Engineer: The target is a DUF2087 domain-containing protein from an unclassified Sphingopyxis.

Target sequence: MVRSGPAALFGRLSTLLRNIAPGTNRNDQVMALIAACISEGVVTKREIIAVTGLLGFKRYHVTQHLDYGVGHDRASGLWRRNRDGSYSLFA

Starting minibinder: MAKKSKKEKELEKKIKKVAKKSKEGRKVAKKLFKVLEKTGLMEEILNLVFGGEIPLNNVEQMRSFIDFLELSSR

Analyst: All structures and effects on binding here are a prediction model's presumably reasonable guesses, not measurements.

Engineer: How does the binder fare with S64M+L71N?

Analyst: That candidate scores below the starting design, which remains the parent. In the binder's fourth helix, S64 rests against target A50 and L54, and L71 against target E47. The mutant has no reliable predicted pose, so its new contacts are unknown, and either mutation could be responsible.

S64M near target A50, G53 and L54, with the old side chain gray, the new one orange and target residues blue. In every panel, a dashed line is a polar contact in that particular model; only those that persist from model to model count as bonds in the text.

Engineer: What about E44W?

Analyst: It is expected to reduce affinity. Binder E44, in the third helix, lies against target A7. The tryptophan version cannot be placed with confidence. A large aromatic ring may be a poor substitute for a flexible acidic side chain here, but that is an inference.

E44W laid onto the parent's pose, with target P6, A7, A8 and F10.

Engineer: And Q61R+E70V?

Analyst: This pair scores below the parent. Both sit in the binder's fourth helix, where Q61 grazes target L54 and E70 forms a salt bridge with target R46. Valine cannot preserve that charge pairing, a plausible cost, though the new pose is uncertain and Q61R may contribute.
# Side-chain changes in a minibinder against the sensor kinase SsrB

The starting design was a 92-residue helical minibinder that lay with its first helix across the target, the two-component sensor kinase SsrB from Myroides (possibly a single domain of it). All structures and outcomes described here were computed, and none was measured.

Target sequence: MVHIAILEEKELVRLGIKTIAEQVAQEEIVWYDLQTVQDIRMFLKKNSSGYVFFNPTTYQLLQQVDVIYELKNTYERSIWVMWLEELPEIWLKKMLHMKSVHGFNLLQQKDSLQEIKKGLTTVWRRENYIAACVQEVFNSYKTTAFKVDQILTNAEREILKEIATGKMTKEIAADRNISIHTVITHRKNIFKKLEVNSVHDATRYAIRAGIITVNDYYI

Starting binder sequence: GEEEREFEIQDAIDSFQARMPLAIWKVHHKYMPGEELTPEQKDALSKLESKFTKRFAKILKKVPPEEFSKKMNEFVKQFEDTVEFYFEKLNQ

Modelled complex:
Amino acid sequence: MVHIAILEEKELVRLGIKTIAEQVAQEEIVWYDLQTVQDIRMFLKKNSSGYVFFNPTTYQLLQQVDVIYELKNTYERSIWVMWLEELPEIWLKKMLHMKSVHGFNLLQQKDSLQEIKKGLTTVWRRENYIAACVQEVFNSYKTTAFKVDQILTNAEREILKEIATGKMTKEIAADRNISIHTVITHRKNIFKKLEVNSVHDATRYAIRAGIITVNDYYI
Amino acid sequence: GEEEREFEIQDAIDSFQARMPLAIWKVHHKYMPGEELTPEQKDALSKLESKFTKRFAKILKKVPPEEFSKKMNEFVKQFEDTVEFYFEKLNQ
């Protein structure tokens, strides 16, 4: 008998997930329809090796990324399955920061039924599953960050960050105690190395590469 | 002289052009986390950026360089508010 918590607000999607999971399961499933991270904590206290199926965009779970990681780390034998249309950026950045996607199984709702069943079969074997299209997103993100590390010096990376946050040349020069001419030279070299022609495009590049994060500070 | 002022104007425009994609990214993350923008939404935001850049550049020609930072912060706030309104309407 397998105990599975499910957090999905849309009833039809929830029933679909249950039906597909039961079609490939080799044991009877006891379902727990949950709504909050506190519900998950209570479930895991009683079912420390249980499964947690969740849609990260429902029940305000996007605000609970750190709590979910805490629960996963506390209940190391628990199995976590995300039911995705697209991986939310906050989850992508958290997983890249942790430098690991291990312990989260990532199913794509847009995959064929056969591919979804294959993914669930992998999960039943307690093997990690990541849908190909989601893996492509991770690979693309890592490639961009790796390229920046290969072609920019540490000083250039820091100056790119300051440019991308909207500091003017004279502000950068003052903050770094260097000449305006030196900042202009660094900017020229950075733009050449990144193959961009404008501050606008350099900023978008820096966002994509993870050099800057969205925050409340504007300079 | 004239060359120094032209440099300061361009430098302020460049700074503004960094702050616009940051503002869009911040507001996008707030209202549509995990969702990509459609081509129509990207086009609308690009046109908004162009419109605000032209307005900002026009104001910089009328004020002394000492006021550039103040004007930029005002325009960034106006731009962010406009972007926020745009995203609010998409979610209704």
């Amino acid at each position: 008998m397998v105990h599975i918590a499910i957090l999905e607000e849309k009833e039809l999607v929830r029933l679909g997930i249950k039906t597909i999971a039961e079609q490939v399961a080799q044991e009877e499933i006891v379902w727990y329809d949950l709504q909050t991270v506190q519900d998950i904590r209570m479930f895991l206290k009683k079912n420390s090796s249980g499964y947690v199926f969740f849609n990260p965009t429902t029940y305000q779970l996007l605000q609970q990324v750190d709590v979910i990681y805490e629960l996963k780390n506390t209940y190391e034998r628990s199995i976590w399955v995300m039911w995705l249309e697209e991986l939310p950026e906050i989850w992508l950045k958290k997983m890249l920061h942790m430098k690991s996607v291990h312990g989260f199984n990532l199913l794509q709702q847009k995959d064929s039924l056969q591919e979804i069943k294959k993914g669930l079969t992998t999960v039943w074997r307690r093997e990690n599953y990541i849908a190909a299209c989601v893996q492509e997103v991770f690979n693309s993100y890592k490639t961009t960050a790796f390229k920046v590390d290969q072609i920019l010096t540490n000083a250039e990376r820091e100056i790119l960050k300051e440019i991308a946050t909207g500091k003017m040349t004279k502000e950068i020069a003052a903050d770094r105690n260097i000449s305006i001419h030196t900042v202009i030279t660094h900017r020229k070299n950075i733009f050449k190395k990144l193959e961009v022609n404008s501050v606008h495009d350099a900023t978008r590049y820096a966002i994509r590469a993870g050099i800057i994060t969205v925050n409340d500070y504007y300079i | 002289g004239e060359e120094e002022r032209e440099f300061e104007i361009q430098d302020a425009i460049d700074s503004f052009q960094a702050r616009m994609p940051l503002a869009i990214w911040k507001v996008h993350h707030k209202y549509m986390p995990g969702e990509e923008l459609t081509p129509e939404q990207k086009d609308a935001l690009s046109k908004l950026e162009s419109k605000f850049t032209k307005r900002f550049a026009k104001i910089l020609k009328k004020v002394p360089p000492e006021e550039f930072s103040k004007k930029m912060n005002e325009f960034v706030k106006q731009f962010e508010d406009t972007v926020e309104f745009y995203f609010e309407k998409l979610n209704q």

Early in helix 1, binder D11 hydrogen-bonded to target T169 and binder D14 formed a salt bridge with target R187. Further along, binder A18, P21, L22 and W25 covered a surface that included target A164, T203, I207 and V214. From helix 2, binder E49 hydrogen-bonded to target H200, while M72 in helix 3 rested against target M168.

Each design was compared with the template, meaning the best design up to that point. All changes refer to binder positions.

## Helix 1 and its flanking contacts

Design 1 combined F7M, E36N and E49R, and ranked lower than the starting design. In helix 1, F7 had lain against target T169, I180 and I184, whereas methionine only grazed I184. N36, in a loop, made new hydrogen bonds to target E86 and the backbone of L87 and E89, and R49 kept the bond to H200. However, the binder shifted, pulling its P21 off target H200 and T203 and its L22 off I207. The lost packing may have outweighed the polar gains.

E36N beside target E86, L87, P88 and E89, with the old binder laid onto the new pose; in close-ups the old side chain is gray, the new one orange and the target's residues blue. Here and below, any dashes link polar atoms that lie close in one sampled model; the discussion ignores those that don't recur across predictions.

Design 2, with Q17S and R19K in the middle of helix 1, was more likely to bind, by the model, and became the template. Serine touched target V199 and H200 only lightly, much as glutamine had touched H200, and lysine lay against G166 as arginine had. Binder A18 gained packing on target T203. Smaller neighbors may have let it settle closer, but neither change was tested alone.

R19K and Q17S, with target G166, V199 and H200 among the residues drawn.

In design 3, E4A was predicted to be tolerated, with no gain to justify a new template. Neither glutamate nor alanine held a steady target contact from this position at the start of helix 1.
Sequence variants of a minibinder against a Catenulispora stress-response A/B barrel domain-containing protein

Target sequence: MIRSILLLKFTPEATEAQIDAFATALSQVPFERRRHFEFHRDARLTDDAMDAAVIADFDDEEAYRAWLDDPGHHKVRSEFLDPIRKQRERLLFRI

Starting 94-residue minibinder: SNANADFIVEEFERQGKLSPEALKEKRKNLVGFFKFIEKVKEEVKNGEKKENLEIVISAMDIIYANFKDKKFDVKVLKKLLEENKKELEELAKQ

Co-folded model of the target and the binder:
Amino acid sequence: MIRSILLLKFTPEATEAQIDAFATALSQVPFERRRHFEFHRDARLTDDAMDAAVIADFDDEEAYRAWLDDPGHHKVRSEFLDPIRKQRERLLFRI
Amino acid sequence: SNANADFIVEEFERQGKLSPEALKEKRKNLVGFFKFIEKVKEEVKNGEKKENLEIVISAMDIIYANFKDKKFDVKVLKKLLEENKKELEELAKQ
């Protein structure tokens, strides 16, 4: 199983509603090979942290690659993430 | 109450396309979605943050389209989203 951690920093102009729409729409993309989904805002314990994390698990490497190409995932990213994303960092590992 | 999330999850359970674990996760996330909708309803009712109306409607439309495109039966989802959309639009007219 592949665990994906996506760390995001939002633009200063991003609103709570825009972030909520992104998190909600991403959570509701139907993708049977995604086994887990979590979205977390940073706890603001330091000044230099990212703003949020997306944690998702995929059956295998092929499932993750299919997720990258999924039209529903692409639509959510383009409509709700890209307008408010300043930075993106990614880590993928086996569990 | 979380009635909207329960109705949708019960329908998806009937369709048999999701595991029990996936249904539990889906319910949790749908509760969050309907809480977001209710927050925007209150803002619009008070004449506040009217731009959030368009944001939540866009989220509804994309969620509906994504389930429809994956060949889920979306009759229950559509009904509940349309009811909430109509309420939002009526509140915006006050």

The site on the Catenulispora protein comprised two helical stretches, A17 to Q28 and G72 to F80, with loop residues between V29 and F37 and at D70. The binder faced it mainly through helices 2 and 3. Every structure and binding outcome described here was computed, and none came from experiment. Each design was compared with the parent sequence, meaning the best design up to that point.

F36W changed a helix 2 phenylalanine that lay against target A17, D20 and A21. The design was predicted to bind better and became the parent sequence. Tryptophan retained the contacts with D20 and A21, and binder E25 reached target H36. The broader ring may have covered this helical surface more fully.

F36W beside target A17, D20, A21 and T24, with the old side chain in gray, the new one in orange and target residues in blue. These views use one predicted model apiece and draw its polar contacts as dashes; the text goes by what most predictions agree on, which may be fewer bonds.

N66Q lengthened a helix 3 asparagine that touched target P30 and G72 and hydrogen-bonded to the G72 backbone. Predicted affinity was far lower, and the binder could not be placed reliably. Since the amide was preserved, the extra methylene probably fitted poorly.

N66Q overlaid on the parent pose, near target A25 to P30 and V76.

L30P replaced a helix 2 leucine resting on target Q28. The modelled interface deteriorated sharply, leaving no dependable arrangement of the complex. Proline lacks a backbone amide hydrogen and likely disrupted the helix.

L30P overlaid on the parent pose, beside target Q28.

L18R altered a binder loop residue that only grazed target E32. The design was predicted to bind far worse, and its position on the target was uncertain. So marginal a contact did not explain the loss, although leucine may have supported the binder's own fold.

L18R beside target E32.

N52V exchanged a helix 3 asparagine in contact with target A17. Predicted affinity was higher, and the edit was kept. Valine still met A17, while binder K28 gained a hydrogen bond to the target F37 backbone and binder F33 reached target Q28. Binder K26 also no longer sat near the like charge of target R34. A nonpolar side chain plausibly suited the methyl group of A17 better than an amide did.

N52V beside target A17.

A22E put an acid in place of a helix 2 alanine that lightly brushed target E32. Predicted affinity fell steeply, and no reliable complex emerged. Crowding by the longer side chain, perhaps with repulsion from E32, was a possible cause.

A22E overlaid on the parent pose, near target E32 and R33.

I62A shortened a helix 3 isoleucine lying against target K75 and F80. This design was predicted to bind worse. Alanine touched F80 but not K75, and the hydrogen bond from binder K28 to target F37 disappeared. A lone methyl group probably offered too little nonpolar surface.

........

Return a copy of each line in the entries that contains "have".

Design 1 combined F7M, E36N and E49R, and ranked lower than the starting design. In helix 1, F7 had lain against target T169, I180 and I184, whereas methionine only grazed I184. N36, in a loop, made new hydrogen bonds to target E86 and the backbone of L87 and E89, and R49 kept the bond to H200. However, the binder shifted, pulling its P21 off target H200 and T203 and its L22 off I207. The lost packing may have outweighed the polar gains.
Design 2, with Q17S and R19K in the middle of helix 1, was more likely to bind, by the model, and became the template. Serine touched target V199 and H200 only lightly, much as glutamine had touched H200, and lysine lay against G166 as arginine had. Binder A18 gained packing on target T203. Smaller neighbors may have let it settle closer, but neither change was tested alone.
F36W changed a helix 2 phenylalanine that lay against target A17, D20 and A21. The design was predicted to bind better and became the parent sequence. Tryptophan retained the contacts with D20 and A21, and binder E25 reached target H36. The broader ring may have covered this helical surface more fully.
L18R altered a binder loop residue that only grazed target E32. The design was predicted to bind far worse, and its position on the target was uncertain. So marginal a contact did not explain the loss, although leucine may have supported the binder's own fold.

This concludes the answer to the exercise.